[Stored entries]
★ ★ ★ ★ ★ ★ ★

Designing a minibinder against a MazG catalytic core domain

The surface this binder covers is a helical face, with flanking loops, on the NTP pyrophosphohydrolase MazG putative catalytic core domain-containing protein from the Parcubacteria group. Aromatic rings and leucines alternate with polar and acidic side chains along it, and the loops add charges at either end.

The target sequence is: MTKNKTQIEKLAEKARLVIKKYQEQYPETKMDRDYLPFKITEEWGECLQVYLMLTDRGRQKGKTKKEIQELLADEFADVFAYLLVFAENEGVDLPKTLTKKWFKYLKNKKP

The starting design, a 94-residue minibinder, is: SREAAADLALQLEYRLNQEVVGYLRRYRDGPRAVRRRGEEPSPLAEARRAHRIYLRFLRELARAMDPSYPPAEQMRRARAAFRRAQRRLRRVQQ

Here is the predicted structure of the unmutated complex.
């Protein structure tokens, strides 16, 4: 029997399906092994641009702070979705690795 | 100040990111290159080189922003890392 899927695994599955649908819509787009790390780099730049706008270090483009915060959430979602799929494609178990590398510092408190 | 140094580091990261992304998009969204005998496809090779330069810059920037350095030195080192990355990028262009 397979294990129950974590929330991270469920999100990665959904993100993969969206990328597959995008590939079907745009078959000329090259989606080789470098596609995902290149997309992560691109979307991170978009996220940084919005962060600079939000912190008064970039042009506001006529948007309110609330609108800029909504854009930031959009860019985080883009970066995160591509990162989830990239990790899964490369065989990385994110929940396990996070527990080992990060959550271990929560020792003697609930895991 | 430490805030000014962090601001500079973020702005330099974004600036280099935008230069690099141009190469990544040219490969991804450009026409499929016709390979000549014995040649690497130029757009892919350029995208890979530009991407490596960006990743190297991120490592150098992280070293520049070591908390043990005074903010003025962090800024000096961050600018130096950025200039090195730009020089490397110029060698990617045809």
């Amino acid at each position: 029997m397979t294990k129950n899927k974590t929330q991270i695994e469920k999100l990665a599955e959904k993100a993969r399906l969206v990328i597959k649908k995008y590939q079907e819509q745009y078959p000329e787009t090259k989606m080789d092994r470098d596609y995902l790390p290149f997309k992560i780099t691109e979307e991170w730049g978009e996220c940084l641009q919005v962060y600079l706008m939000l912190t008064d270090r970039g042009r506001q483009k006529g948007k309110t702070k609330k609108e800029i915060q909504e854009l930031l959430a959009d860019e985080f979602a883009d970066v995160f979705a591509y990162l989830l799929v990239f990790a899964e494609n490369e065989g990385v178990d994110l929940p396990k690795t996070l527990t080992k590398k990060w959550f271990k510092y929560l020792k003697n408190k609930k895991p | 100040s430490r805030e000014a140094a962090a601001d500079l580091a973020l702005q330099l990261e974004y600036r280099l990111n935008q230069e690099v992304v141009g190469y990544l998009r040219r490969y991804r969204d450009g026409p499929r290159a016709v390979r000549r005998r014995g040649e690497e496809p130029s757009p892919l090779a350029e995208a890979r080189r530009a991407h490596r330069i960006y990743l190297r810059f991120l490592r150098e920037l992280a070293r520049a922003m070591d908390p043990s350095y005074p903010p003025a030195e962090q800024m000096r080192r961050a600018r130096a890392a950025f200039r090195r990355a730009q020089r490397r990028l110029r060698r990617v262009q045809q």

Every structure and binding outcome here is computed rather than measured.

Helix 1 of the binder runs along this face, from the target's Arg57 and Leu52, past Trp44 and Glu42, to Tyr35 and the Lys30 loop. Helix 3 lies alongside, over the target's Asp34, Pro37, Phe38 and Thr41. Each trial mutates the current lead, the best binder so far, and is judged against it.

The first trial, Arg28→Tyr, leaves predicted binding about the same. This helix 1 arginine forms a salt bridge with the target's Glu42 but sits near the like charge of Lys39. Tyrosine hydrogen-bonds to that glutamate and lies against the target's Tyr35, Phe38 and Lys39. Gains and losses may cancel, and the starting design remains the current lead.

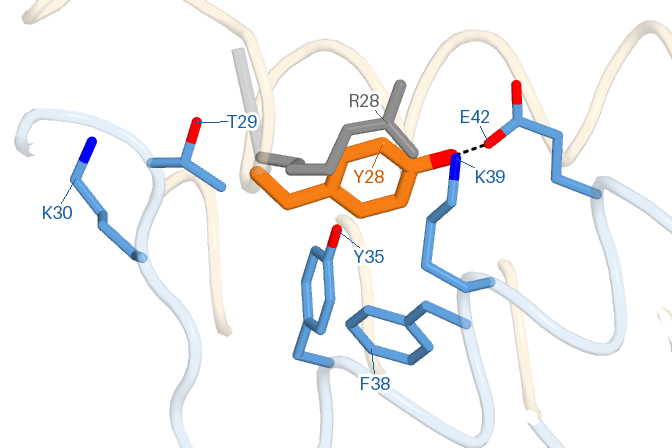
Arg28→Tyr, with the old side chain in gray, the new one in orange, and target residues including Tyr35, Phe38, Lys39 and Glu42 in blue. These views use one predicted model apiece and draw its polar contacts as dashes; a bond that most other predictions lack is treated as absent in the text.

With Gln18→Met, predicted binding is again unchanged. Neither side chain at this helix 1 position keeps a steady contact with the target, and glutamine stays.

★ ★ ★ ★ ★ ★ ★

● Aim of the task
Exclude the pictures and print the rest of the data exactly.

● Expected answer
Designing a minibinder against a MazG catalytic core domain

The surface this binder covers is a helical face, with flanking loops, on the NTP pyrophosphohydrolase MazG putative catalytic core domain-containing protein from the Parcubacteria group. Aromatic rings and leucines alternate with polar and acidic side chains along it, and the loops add charges at either end.

The target sequence is: MTKNKTQIEKLAEKARLVIKKYQEQYPETKMDRDYLPFKITEEWGECLQVYLMLTDRGRQKGKTKKEIQELLADEFADVFAYLLVFAENEGVDLPKTLTKKWFKYLKNKKP

The starting design, a 94-residue minibinder, is: SREAAADLALQLEYRLNQEVVGYLRRYRDGPRAVRRRGEEPSPLAEARRAHRIYLRFLRELARAMDPSYPPAEQMRRARAAFRRAQRRLRRVQQ

Here is the predicted structure of the unmutated complex.
């Protein structure tokens, strides 16, 4: 029997399906092994641009702070979705690795 | 100040990111290159080189922003890392 899927695994599955649908819509787009790390780099730049706008270090483009915060959430979602799929494609178990590398510092408190 | 140094580091990261992304998009969204005998496809090779330069810059920037350095030195080192990355990028262009 397979294990129950974590929330991270469920999100990665959904993100993969969206990328597959995008590939079907745009078959000329090259989606080789470098596609995902290149997309992560691109979307991170978009996220940084919005962060600079939000912190008064970039042009506001006529948007309110609330609108800029909504854009930031959009860019985080883009970066995160591509990162989830990239990790899964490369065989990385994110929940396990996070527990080992990060959550271990929560020792003697609930895991 | 430490805030000014962090601001500079973020702005330099974004600036280099935008230069690099141009190469990544040219490969991804450009026409499929016709390979000549014995040649690497130029757009892919350029995208890979530009991407490596960006990743190297991120490592150098992280070293520049070591908390043990005074903010003025962090800024000096961050600018130096950025200039090195730009020089490397110029060698990617045809």
């Amino acid at each position: 029997m397979t294990k129950n899927k974590t929330q991270i695994e469920k999100l990665a599955e959904k993100a993969r399906l969206v990328i597959k649908k995008y590939q079907e819509q745009y078959p000329e787009t090259k989606m080789d092994r470098d596609y995902l790390p290149f997309k992560i780099t691109e979307e991170w730049g978009e996220c940084l641009q919005v962060y600079l706008m939000l912190t008064d270090r970039g042009r506001q483009k006529g948007k309110t702070k609330k609108e800029i915060q909504e854009l930031l959430a959009d860019e985080f979602a883009d970066v995160f979705a591509y990162l989830l799929v990239f990790a899964e494609n490369e065989g990385v178990d994110l929940p396990k690795t996070l527990t080992k590398k990060w959550f271990k510092y929560l020792k003697n408190k609930k895991p | 100040s430490r805030e000014a140094a962090a601001d500079l580091a973020l702005q330099l990261e974004y600036r280099l990111n935008q230069e690099v992304v141009g190469y990544l998009r040219r490969y991804r969204d450009g026409p499929r290159a016709v390979r000549r005998r014995g040649e690497e496809p130029s757009p892919l090779a350029e995208a890979r080189r530009a991407h490596r330069i960006y990743l190297r810059f991120l490592r150098e920037l992280a070293r520049a922003m070591d908390p043990s350095y005074p903010p003025a030195e962090q800024m000096r080192r961050a600018r130096a890392a950025f200039r090195r990355a730009q020089r490397r990028l110029r060698r990617v262009q045809q």

Every structure and binding outcome here is computed rather than measured.

Helix 1 of the binder runs along this face, from the target's Arg57 and Leu52, past Trp44 and Glu42, to Tyr35 and the Lys30 loop. Helix 3 lies alongside, over the target's Asp34, Pro37, Phe38 and Thr41. Each trial mutates the current lead, the best binder so far, and is judged against it.

The first trial, Arg28→Tyr, leaves predicted binding about the same. This helix 1 arginine forms a salt bridge with the target's Glu42 but sits near the like charge of Lys39. Tyrosine hydrogen-bonds to that glutamate and lies against the target's Tyr35, Phe38 and Lys39. Gains and losses may cancel, and the starting design remains the current lead.

Arg28→Tyr, with the old side chain in gray, the new one in orange, and target residues including Tyr35, Phe38, Lys39 and Glu42 in blue. These views use one predicted model apiece and draw its polar contacts as dashes; a bond that most other predictions lack is treated as absent in the text.

With Gln18→Met, predicted binding is again unchanged. Neither side chain at this helix 1 position keeps a steady contact with the target, and glutamine stays.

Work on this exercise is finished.